In foreign policy, always a sensitive area for its impact on the country's huge oil and gas industries, Dosmukhamedov has called for abandoning Kazakhstan's current strategy of balancing the influence and interests of Russia, China and the West. Dosmukhamedov came out strongly in support of aligning Kazakhstan with the United States and other Western powers, adding that he would welcome a US airbase similar to the one in neighboring Kyrgyzstan.
"Multi-vectored foreign policy is an invention of our Soviet-educated minister of foreign affairs, Mr [Kasimzhomart] Tokayev," he commented. "The only policy that would satisfy the people of Kazakhstan is one that is oriented toward the industrialized and human rights-based Western type of society, because this is the only model that ensures the effective protection of human rights and human dignity."
But Dosmukhamedov's calls for change only go so far. While he is critical of many of Nazarbayev's policies, he did not directly criticize the president. (The forward from his book is a quote from Nazarbayev extolling the virtues of private business in Kazakhstan.)
Asked to assess the record of Nazarbayev's rule of Kazakhstan, Dosmukhamedov gave a careful answer.
"I think President Nazarbayev is a pragmatic politician who managed to keep our economy afloat during the most difficult time of transition after the collapse of the Soviet Union," he said. "I think President Nazarbayev has given the foundations for the emergence of civil society in Kazakhstan. I think he created the foundations for the emergence of a free press in our society and I truly hope that he will be able to bring this historic mission to a successful conclusion, i.e. the emergence of [a] full-fledged democratic society."
At the same time, though, Dosmukhamedov called on the United States to "sustain [the] dialogue" about human rights with Nazarbayev "at all possible levels."

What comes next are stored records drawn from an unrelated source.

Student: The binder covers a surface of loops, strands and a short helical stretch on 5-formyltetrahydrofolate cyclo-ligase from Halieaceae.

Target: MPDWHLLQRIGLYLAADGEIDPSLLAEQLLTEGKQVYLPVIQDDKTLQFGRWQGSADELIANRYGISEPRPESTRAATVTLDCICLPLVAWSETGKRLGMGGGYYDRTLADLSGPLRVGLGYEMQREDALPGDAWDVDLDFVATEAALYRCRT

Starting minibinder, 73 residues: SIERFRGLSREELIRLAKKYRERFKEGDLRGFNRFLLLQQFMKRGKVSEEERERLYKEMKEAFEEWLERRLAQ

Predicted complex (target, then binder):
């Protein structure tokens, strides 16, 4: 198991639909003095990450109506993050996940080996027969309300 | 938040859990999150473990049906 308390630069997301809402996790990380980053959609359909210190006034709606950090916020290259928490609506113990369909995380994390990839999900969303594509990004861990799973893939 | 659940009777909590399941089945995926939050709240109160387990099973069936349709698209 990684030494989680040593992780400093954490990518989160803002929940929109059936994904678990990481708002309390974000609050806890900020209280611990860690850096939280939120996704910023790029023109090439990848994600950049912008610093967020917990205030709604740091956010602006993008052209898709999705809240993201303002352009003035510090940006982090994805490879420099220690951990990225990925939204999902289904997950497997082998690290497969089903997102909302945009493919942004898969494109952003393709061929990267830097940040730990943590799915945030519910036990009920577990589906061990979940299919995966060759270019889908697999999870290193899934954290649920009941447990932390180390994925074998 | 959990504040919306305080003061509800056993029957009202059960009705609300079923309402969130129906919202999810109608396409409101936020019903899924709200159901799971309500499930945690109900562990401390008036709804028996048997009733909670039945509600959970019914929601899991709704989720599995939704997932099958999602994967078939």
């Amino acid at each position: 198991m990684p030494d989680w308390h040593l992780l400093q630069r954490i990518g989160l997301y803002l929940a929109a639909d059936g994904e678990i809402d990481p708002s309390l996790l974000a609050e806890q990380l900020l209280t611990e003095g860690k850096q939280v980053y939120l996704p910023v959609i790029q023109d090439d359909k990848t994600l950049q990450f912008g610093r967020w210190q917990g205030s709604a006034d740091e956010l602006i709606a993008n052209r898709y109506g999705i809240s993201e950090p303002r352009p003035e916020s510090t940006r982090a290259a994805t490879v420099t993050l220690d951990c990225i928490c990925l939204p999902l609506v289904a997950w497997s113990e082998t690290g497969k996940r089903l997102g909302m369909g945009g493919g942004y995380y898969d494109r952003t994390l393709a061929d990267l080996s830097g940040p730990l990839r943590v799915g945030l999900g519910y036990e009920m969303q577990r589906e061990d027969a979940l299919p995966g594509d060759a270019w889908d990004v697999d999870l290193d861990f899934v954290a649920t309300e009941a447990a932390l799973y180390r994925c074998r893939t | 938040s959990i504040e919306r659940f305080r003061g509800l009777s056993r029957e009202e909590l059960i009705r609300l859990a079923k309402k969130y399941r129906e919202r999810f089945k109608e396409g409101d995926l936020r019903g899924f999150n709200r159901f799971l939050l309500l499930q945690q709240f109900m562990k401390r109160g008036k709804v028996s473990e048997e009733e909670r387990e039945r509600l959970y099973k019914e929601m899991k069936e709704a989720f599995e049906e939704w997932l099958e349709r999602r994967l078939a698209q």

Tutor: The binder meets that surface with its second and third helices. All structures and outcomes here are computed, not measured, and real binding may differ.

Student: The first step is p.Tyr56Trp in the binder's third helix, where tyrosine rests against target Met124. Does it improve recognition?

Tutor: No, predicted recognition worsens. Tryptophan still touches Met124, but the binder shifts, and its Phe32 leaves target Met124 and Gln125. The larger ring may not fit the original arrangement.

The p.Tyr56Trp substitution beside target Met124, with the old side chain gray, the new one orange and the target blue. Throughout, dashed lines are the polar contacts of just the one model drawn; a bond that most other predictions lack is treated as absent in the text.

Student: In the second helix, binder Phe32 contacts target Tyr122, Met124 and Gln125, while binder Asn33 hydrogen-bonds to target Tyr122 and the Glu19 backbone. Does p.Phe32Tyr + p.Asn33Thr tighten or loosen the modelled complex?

"The United States, for many Kazakhstanis and civil society activists, is viewed as a symbol of democracy and of a free society and we certainly would like [the US] to pursue this ideal in dealing with the newly emerged countries of the Soviet Union," he added.
US State Department officials have refrained from supporting Kazakhstan's bid to chair the Organization for Security and Cooperation in Europe in 2009 in large part because of the Central Asian state's human rights record. [For details, see the Eurasia Insight archive.] Nonetheless, after a September 29 visit with President Nazarbayev in the White House, US President George W. Bush described Kazakhstan as committed to creating institutions "that will enable liberty to flourish." [For details, see the Eurasia Insight archive.]
Joshua Kucera is a Washington, DC-based freelance writer who specializes in security issues in Central Asia, the Caucasus and the Middle East.